- [Exercise]:
When copying the data below, keep only the lines from the one with "Engineer: The first" through the one with "Tyr100Thr beside target", word for word, and skip the pictures.

[Excerpts from a dataset]
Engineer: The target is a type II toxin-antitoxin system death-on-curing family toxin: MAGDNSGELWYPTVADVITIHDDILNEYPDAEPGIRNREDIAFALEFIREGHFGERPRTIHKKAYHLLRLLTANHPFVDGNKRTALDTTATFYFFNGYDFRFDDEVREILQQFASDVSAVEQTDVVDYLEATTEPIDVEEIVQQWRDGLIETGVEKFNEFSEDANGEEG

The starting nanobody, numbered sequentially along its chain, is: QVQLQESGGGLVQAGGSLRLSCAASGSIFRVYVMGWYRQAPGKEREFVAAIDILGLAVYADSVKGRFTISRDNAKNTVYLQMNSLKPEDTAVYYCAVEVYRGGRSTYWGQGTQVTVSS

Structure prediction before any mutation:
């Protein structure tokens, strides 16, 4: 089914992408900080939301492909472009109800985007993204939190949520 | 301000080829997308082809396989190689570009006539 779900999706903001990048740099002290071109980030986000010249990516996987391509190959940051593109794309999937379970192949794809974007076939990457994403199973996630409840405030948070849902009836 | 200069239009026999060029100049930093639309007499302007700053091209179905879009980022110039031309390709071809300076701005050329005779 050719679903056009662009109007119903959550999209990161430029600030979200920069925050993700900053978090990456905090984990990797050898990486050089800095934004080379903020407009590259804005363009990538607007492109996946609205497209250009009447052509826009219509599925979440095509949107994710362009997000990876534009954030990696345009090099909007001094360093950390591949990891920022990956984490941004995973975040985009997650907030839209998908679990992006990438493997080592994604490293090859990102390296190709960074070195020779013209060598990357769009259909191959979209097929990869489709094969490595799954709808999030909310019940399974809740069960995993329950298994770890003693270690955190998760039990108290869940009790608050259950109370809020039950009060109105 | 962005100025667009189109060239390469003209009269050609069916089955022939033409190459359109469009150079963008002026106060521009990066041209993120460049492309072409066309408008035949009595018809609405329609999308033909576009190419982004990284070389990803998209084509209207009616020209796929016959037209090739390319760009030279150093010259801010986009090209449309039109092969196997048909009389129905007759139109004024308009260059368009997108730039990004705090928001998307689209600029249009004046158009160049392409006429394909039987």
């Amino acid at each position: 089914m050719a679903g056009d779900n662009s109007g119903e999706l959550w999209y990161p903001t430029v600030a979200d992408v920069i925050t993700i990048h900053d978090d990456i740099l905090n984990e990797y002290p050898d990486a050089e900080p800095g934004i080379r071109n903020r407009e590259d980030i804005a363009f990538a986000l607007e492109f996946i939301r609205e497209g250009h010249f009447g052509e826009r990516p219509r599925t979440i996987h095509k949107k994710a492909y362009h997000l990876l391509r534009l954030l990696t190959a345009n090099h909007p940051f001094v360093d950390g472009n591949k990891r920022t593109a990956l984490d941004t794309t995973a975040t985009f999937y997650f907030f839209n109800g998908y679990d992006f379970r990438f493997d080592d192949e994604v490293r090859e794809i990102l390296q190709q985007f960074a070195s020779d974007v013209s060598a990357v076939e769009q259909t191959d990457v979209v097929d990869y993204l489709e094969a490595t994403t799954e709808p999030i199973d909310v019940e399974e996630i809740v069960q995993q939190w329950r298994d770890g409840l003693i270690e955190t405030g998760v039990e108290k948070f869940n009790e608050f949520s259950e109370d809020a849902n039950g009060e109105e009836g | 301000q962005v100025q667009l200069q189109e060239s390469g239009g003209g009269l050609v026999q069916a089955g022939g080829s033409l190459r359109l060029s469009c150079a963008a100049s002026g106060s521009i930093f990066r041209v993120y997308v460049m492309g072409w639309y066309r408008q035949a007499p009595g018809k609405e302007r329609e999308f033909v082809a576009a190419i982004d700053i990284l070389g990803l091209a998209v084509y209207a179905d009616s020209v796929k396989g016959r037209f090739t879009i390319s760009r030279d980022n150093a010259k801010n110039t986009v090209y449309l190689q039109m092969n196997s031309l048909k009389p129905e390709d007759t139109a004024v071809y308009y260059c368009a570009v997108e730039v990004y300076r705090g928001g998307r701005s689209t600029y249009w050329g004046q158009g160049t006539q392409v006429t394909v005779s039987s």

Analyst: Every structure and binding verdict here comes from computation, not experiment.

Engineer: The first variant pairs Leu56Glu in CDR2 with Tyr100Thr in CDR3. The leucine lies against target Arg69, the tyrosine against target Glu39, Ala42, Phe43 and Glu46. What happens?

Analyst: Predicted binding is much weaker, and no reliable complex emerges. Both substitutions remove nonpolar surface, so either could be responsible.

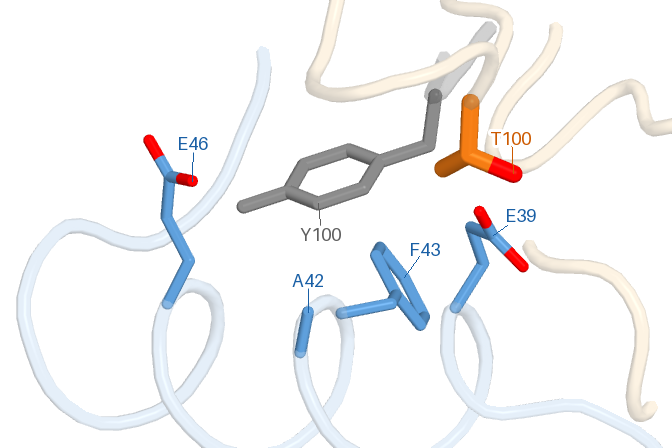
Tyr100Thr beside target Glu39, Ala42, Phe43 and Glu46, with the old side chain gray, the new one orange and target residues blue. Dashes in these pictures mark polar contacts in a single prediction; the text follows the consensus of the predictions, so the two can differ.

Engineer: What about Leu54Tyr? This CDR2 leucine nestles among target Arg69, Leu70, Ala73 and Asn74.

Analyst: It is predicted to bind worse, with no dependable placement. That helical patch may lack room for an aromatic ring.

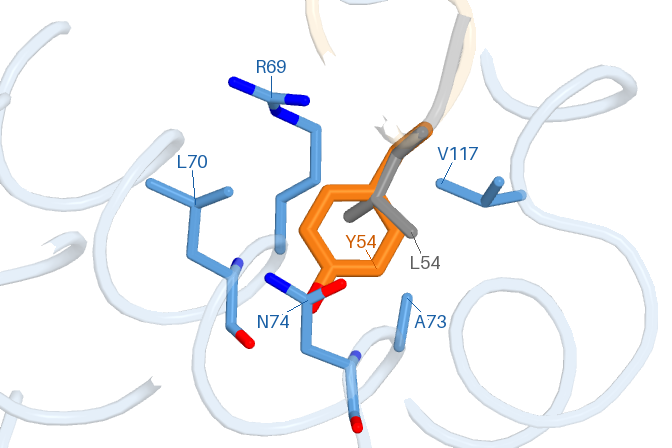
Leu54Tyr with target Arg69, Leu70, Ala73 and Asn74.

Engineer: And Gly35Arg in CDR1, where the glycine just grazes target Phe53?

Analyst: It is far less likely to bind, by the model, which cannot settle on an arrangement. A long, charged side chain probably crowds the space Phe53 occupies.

- [Answer to this task]:
Engineer: The first variant pairs Leu56Glu in CDR2 with Tyr100Thr in CDR3. The leucine lies against target Arg69, the tyrosine against target Glu39, Ala42, Phe43 and Glu46. What happens?

Analyst: Predicted binding is much weaker, and no reliable complex emerges. Both substitutions remove nonpolar surface, so either could be responsible.

Tyr100Thr beside target Glu39, Ala42, Phe43 and Glu46, with the old side chain gray, the new one orange and target residues blue. Dashes in these pictures mark polar contacts in a single prediction; the text follows the consensus of the predictions, so the two can differ.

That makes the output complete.